### EXERCISE REQUIREMENTS
All lines from the opening of the entries below through the line containing "The predicted pose" must be output exactly as they appear, with no other lines.

### THE INPUT
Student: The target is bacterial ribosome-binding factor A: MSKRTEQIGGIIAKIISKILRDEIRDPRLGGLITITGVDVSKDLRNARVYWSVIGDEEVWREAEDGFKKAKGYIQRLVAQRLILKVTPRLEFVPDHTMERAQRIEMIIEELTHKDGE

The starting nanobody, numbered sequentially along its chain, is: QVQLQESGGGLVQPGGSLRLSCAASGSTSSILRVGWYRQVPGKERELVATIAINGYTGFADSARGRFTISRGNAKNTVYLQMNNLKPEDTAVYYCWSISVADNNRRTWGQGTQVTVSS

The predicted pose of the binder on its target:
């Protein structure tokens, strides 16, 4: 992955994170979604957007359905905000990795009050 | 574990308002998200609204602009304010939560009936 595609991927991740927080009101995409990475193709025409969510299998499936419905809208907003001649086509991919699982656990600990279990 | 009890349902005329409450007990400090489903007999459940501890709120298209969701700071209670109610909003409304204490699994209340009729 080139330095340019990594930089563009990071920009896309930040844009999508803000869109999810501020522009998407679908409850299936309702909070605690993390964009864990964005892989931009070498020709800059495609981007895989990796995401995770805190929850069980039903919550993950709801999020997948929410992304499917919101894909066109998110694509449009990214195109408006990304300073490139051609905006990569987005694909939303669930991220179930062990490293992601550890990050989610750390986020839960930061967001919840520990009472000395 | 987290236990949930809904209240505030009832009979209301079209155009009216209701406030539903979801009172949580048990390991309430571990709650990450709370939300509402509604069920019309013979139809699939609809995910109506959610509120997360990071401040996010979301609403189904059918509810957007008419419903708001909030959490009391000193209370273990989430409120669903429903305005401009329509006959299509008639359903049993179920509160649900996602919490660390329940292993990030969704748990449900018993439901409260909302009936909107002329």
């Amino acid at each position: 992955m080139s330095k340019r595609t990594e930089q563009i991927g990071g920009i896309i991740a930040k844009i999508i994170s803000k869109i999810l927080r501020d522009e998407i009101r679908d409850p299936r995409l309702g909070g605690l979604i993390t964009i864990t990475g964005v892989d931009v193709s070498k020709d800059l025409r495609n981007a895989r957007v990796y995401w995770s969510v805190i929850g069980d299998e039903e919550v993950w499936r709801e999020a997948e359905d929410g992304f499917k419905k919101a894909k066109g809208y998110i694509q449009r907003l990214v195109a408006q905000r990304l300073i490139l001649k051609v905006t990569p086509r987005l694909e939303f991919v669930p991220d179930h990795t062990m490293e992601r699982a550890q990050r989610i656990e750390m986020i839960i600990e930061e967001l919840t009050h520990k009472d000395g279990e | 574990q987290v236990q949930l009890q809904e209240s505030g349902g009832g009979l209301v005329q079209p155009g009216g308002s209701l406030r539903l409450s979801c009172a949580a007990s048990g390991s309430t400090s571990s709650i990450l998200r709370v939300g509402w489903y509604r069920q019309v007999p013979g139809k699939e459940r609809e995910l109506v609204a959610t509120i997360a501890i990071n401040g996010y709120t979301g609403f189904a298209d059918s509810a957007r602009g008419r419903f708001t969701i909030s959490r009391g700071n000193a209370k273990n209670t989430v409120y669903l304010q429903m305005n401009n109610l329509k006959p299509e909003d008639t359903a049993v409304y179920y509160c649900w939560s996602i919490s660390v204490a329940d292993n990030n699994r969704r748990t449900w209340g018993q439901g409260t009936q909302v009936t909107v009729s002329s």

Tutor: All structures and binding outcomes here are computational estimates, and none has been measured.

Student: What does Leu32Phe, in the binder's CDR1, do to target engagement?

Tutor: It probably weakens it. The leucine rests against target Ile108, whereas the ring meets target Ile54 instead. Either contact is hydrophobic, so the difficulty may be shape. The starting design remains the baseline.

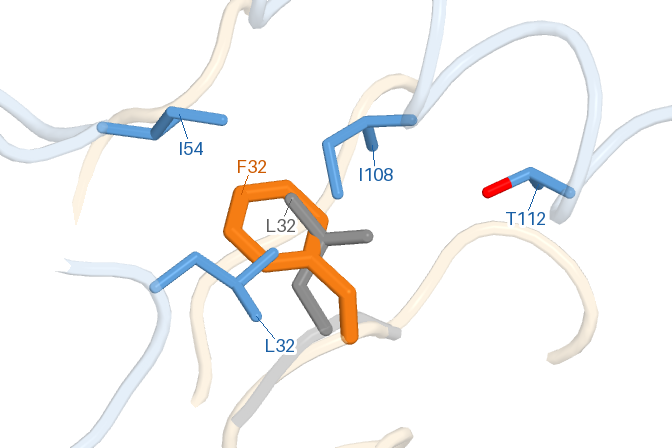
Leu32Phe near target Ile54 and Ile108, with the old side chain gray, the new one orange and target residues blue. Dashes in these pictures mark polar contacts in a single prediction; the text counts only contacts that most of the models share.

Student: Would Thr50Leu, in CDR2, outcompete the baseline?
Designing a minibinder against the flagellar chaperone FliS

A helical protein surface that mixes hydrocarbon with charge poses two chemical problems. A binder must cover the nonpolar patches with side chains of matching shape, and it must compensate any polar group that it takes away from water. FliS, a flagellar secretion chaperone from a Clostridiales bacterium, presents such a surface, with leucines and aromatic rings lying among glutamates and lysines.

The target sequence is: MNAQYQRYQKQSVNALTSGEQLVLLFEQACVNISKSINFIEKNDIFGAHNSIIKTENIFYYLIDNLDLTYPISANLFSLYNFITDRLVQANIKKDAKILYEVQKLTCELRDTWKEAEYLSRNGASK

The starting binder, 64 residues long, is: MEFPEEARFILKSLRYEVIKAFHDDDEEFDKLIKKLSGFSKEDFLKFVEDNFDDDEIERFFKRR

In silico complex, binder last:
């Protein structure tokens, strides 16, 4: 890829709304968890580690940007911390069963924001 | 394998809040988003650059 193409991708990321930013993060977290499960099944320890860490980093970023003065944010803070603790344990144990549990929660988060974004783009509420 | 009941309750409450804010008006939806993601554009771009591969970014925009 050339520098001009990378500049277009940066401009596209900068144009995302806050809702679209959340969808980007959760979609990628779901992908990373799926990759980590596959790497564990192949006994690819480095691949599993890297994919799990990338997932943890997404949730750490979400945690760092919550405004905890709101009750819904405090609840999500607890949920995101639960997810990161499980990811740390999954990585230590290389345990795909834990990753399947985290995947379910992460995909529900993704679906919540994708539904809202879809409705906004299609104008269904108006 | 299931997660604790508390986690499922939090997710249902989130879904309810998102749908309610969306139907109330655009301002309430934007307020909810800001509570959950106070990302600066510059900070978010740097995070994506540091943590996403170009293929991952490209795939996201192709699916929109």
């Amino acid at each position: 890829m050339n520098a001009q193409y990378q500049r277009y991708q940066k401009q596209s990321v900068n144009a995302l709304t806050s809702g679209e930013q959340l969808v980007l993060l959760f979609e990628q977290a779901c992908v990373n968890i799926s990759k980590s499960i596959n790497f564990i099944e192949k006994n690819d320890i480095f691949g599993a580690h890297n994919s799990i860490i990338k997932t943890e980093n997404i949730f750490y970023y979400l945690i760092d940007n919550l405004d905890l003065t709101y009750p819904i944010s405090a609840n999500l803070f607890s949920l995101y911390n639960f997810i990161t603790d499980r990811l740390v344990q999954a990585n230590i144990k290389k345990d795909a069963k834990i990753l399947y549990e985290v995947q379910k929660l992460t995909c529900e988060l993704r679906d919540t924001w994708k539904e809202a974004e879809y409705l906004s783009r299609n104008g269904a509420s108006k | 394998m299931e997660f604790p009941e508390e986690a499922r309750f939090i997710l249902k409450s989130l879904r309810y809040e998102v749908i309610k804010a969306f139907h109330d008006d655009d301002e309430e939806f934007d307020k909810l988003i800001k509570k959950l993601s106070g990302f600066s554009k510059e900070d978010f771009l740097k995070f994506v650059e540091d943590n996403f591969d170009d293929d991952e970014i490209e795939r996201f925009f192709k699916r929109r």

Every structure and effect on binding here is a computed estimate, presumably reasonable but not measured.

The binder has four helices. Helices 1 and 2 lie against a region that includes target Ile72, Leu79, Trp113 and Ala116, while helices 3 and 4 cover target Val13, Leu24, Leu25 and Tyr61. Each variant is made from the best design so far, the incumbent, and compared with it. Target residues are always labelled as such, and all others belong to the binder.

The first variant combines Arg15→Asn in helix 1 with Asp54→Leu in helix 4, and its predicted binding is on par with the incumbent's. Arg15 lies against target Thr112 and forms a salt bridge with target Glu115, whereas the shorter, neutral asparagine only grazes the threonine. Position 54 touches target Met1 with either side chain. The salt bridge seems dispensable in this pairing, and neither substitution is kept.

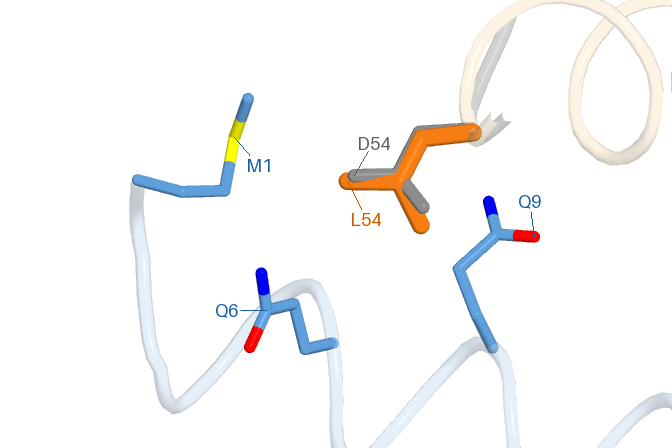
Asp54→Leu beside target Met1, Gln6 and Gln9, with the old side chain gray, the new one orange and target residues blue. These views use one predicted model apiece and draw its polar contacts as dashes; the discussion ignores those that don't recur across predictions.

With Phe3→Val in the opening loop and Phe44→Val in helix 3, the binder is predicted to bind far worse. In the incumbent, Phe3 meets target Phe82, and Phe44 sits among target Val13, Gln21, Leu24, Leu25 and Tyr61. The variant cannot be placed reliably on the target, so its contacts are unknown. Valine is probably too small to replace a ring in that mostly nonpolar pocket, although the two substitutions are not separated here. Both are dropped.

### RESPONSE AREA
Student: The target is bacterial ribosome-binding factor A: MSKRTEQIGGIIAKIISKILRDEIRDPRLGGLITITGVDVSKDLRNARVYWSVIGDEEVWREAEDGFKKAKGYIQRLVAQRLILKVTPRLEFVPDHTMERAQRIEMIIEELTHKDGE

The starting nanobody, numbered sequentially along its chain, is: QVQLQESGGGLVQPGGSLRLSCAASGSTSSILRVGWYRQVPGKERELVATIAINGYTGFADSARGRFTISRGNAKNTVYLQMNNLKPEDTAVYYCWSISVADNNRRTWGQGTQVTVSS

The predicted pose of the binder on its target:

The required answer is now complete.